Ce n’est pas un convoi tout à fait comme les autres qui a débuté ce 26 décembre. Alors que nous étions en route pour le Kosovo, en provenance de Belgrade, nous n’avons pas pu passer le poste administratif à cause du renforcement de dernière minute des mesures sanitaires.
Une fois le choc de cette nouvelle inattendue passé, notre réaction a été rapide et efficace. En contact étroit avec l’évêque du Kosovo-Métochie Monseigneur Théodose, et le président de Solidarité Kosovo Arnaud Gouillon, notre équipe se rend alors dans la zone nord du diocèse du Kosovo-Métochie situé administrativement en Serbie centrale (à l’extrême nord du Kosovo). Grâce à Milovan de notre bureau humanitaire de Gracanica et avec le soutien des prêtres des paroisses environnantes, notre équipe élabore en urgence un nouveau plan de distribution de l’aide humanitaire. Il a été décidé que le père Serdjan et nos volontaires serbes déjà présents au Kosovo distribueraient les poêles à bois et les cadeaux dans les enclaves comme initialement prévu, tandis que notre équipe de bénévoles français étendrait l’aide de Solidarité Kosovo aux familles les plus démunies dans la partie nord du diocèse, dans la région de Novi Pazar.

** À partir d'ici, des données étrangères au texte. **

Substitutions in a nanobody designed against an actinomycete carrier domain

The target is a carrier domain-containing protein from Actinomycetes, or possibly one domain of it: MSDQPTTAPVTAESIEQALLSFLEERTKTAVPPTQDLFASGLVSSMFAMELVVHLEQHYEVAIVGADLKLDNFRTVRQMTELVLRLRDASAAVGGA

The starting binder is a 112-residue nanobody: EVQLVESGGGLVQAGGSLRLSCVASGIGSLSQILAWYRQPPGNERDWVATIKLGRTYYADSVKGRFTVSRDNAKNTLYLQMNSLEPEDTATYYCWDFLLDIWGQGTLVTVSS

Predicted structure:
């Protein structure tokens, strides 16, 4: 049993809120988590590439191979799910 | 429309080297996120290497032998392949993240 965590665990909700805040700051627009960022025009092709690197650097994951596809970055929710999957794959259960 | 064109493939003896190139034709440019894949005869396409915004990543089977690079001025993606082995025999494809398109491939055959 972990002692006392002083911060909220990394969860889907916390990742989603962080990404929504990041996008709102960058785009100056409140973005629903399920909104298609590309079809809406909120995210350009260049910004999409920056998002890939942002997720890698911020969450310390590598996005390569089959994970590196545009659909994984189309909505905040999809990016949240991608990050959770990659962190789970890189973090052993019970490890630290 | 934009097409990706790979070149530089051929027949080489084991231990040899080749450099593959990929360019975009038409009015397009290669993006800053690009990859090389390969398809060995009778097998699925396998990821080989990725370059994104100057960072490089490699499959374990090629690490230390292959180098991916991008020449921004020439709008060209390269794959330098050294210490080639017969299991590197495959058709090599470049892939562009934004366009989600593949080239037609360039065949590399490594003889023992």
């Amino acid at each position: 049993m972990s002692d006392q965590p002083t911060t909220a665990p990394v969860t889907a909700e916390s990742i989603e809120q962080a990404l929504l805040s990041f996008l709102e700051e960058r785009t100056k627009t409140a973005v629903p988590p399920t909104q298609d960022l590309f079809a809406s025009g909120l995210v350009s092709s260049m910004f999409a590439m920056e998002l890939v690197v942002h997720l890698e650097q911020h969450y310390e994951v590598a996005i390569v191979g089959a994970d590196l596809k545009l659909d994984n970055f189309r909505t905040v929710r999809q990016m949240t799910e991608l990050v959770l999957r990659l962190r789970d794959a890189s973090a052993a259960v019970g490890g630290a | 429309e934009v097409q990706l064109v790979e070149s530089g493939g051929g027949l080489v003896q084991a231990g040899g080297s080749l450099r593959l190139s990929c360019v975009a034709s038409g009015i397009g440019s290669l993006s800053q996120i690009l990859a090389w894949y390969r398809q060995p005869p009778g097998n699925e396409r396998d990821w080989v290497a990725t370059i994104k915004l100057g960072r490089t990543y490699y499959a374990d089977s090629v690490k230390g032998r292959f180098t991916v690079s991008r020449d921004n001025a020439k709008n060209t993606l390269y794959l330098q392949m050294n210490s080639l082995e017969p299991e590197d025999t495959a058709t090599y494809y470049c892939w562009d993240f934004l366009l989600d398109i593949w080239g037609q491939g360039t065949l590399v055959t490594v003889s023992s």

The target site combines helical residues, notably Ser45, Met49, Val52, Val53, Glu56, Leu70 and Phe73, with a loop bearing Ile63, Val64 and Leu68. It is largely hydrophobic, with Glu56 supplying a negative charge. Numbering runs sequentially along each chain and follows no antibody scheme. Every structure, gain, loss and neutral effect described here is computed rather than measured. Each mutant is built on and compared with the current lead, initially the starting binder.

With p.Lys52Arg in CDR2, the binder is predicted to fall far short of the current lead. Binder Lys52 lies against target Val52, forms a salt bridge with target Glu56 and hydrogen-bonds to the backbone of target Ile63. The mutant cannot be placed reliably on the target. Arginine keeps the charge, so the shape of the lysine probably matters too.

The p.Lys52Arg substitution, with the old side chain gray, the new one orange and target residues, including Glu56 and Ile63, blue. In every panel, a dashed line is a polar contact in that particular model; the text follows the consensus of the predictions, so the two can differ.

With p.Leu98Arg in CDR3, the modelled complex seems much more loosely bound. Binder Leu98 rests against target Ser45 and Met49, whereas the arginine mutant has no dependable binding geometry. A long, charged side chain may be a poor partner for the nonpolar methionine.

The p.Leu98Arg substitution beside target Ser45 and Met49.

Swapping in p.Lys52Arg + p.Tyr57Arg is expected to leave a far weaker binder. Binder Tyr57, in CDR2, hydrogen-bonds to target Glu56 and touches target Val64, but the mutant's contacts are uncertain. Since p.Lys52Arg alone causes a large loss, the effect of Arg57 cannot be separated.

Dans cette zone à 95 % musulmane, les conditions de vie sont rudes et les habitants ont besoin de toute l’aide que l’on peut leur apporter.
Nous avons donc pris la direction de l’église de Novi Pazar où étaient entreposés des cartables, du matériel scolaire ainsi que des paquets cadeaux remplis de friandises que nous allions distribuer dans les écoles et dans les familles.
Premier arrêt à Vranovina, un village d’une cinquantaine de maisons dont l’école accueille à peine onze enfants. Après que Milovan a présenté l’association aux enfants, nous leur avons donné à chacun un cartable rempli de matériel scolaire et un paquet de friandises. Les élèves étaient timides, mais derrière les masques nous pouvions voir se dessiner leurs sourires.
Alors que nous nous rendions au village suivant, nous nous sommes arrêtés sur le bord de la route, à Kovačevo. Nous avons improvisé une halte à l’école Ratsko Nemanjitch, un prestigieux personnage historique plus connu sous le nom de Saint Sava, le fondateur de l’Église orthodoxe serbe, pour remettre à ses dix-sept élèves les mêmes présents qu’à leurs camarades. Le directeur nous a expliqué avec fierté qu’il s’agit de la seule école du pays qui porte le nom de naissance du saint, fils de Stefan Nemanja, le premier roi de Serbie. Moins réservés, les enfants ont échangé des plaisanteries et ont comparé avec fierté les colis reçus.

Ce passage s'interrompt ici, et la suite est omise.